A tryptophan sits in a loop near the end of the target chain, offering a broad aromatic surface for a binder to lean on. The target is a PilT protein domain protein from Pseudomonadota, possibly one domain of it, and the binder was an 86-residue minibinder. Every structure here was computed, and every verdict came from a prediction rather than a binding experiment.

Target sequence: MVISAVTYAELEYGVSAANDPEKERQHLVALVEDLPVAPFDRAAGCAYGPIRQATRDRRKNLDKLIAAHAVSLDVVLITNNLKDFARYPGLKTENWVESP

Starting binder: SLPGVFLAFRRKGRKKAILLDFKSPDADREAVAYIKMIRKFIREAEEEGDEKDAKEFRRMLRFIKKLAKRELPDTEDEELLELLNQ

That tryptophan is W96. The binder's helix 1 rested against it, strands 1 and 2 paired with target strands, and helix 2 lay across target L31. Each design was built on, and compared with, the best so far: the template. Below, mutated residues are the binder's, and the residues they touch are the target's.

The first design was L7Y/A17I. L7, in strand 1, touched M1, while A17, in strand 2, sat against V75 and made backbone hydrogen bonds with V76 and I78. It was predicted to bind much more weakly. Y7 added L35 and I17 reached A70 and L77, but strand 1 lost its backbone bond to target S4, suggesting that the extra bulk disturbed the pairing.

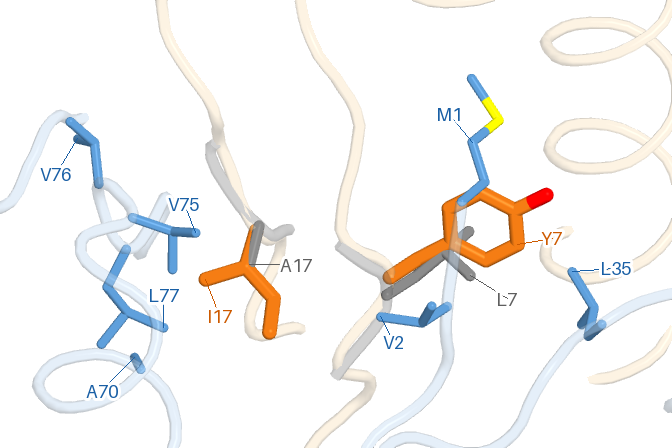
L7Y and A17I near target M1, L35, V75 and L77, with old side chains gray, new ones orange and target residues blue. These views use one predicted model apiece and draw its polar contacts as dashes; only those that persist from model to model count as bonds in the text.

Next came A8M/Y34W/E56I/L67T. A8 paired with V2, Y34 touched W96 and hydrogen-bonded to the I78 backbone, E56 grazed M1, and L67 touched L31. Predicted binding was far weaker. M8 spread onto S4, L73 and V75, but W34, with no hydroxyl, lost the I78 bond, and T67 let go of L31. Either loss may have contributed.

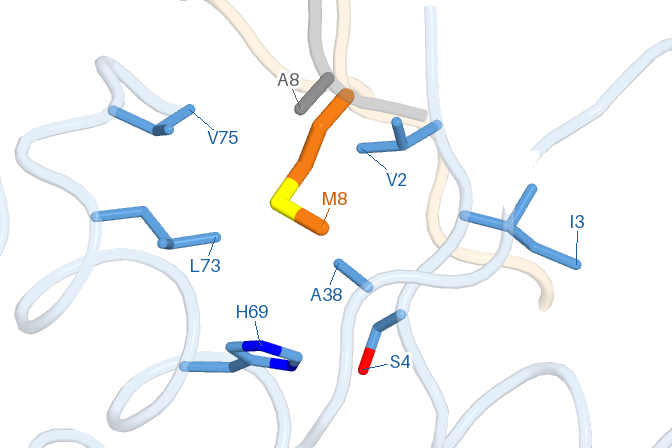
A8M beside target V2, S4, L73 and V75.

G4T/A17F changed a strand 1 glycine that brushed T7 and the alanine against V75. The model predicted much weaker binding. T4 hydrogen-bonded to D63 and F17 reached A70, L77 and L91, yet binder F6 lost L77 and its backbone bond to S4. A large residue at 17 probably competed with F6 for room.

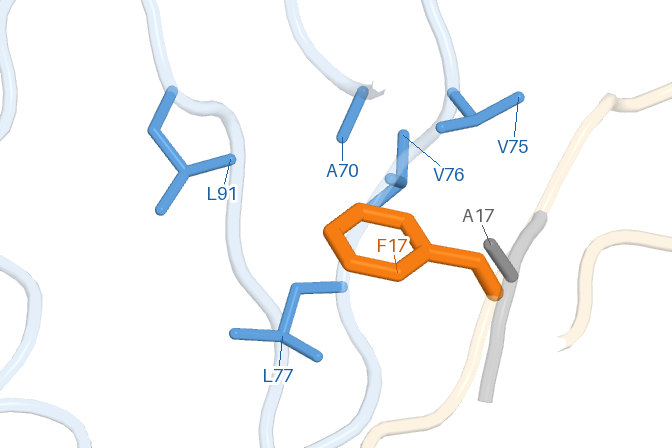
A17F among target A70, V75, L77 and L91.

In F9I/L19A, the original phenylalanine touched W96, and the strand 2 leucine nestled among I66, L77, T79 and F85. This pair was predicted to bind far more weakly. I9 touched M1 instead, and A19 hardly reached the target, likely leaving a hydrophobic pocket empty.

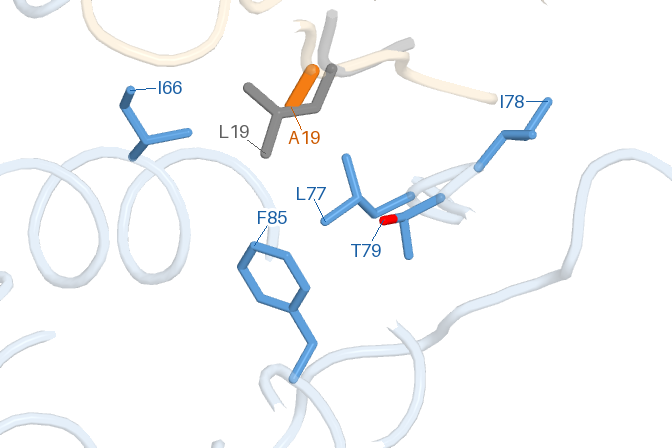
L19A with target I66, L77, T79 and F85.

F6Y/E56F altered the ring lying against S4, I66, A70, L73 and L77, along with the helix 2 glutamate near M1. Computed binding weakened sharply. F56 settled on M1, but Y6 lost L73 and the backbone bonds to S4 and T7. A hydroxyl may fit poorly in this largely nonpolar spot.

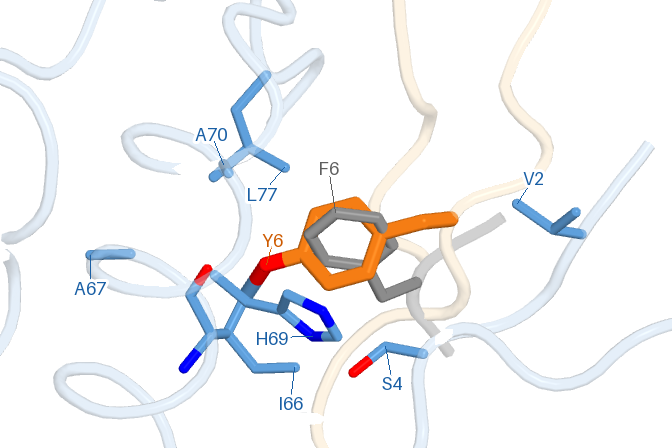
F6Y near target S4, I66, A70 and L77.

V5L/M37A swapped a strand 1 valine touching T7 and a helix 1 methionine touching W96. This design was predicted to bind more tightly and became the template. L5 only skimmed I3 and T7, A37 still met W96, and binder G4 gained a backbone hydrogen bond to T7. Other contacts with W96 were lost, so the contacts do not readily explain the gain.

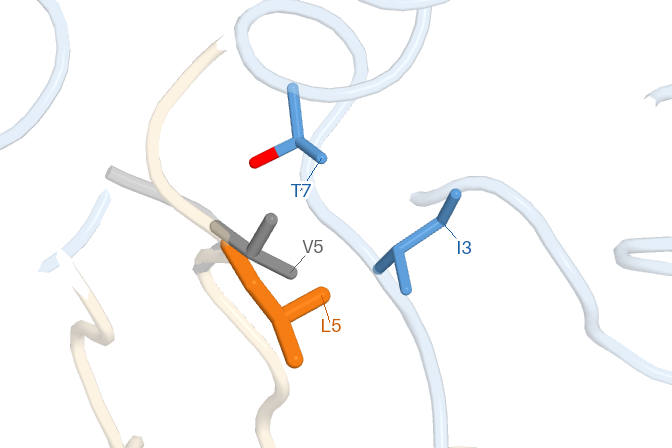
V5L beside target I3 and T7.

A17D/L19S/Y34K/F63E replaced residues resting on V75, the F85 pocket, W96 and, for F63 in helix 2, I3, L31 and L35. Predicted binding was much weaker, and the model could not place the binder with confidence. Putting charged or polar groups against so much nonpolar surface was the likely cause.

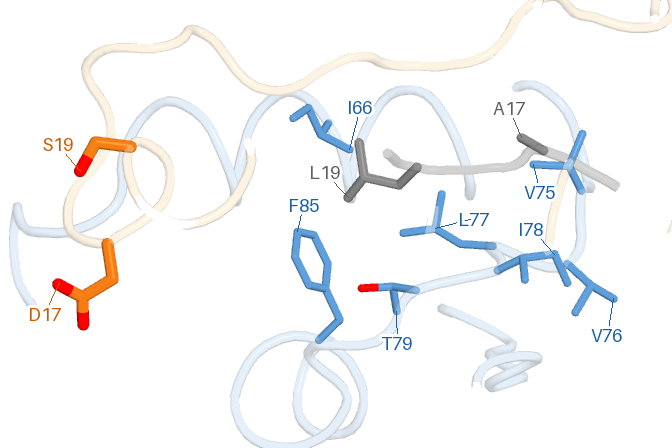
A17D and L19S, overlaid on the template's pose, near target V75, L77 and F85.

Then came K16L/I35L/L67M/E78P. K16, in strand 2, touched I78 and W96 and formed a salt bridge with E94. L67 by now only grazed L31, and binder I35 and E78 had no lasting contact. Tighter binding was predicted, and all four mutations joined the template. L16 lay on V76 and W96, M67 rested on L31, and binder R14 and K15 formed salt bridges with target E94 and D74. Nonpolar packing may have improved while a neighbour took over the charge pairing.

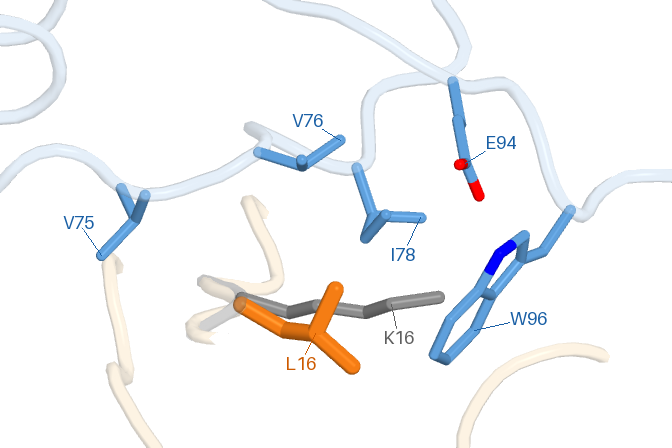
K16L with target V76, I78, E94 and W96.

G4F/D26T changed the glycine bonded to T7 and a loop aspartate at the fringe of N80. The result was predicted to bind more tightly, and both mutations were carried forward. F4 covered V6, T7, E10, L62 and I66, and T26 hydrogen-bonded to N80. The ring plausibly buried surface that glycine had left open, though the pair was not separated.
- - -
# WHAT IS REQUIRED:
Since the pictures are not wanted, set down only the rest of each record, exactly as above.

# RESULT:
A tryptophan sits in a loop near the end of the target chain, offering a broad aromatic surface for a binder to lean on. The target is a PilT protein domain protein from Pseudomonadota, possibly one domain of it, and the binder was an 86-residue minibinder. Every structure here was computed, and every verdict came from a prediction rather than a binding experiment.

Target sequence: MVISAVTYAELEYGVSAANDPEKERQHLVALVEDLPVAPFDRAAGCAYGPIRQATRDRRKNLDKLIAAHAVSLDVVLITNNLKDFARYPGLKTENWVESP

Starting binder: SLPGVFLAFRRKGRKKAILLDFKSPDADREAVAYIKMIRKFIREAEEEGDEKDAKEFRRMLRFIKKLAKRELPDTEDEELLELLNQ

That tryptophan is W96. The binder's helix 1 rested against it, strands 1 and 2 paired with target strands, and helix 2 lay across target L31. Each design was built on, and compared with, the best so far: the template. Below, mutated residues are the binder's, and the residues they touch are the target's.

The first design was L7Y/A17I. L7, in strand 1, touched M1, while A17, in strand 2, sat against V75 and made backbone hydrogen bonds with V76 and I78. It was predicted to bind much more weakly. Y7 added L35 and I17 reached A70 and L77, but strand 1 lost its backbone bond to target S4, suggesting that the extra bulk disturbed the pairing.

L7Y and A17I near target M1, L35, V75 and L77, with old side chains gray, new ones orange and target residues blue. These views use one predicted model apiece and draw its polar contacts as dashes; only those that persist from model to model count as bonds in the text.

Next came A8M/Y34W/E56I/L67T. A8 paired with V2, Y34 touched W96 and hydrogen-bonded to the I78 backbone, E56 grazed M1, and L67 touched L31. Predicted binding was far weaker. M8 spread onto S4, L73 and V75, but W34, with no hydroxyl, lost the I78 bond, and T67 let go of L31. Either loss may have contributed.

A8M beside target V2, S4, L73 and V75.

G4T/A17F changed a strand 1 glycine that brushed T7 and the alanine against V75. The model predicted much weaker binding. T4 hydrogen-bonded to D63 and F17 reached A70, L77 and L91, yet binder F6 lost L77 and its backbone bond to S4. A large residue at 17 probably competed with F6 for room.

A17F among target A70, V75, L77 and L91.

In F9I/L19A, the original phenylalanine touched W96, and the strand 2 leucine nestled among I66, L77, T79 and F85. This pair was predicted to bind far more weakly. I9 touched M1 instead, and A19 hardly reached the target, likely leaving a hydrophobic pocket empty.

L19A with target I66, L77, T79 and F85.

F6Y/E56F altered the ring lying against S4, I66, A70, L73 and L77, along with the helix 2 glutamate near M1. Computed binding weakened sharply. F56 settled on M1, but Y6 lost L73 and the backbone bonds to S4 and T7. A hydroxyl may fit poorly in this largely nonpolar spot.

F6Y near target S4, I66, A70 and L77.

V5L/M37A swapped a strand 1 valine touching T7 and a helix 1 methionine touching W96. This design was predicted to bind more tightly and became the template. L5 only skimmed I3 and T7, A37 still met W96, and binder G4 gained a backbone hydrogen bond to T7. Other contacts with W96 were lost, so the contacts do not readily explain the gain.

V5L beside target I3 and T7.

A17D/L19S/Y34K/F63E replaced residues resting on V75, the F85 pocket, W96 and, for F63 in helix 2, I3, L31 and L35. Predicted binding was much weaker, and the model could not place the binder with confidence. Putting charged or polar groups against so much nonpolar surface was the likely cause.

A17D and L19S, overlaid on the template's pose, near target V75, L77 and F85.

Then came K16L/I35L/L67M/E78P. K16, in strand 2, touched I78 and W96 and formed a salt bridge with E94. L67 by now only grazed L31, and binder I35 and E78 had no lasting contact. Tighter binding was predicted, and all four mutations joined the template. L16 lay on V76 and W96, M67 rested on L31, and binder R14 and K15 formed salt bridges with target E94 and D74. Nonpolar packing may have improved while a neighbour took over the charge pairing.

K16L with target V76, I78, E94 and W96.

G4F/D26T changed the glycine bonded to T7 and a loop aspartate at the fringe of N80. The result was predicted to bind more tightly, and both mutations were carried forward. F4 covered V6, T7, E10, L62 and I66, and T26 hydrogen-bonded to N80. The ring plausibly buried surface that glycine had left open, though the pair was not separated.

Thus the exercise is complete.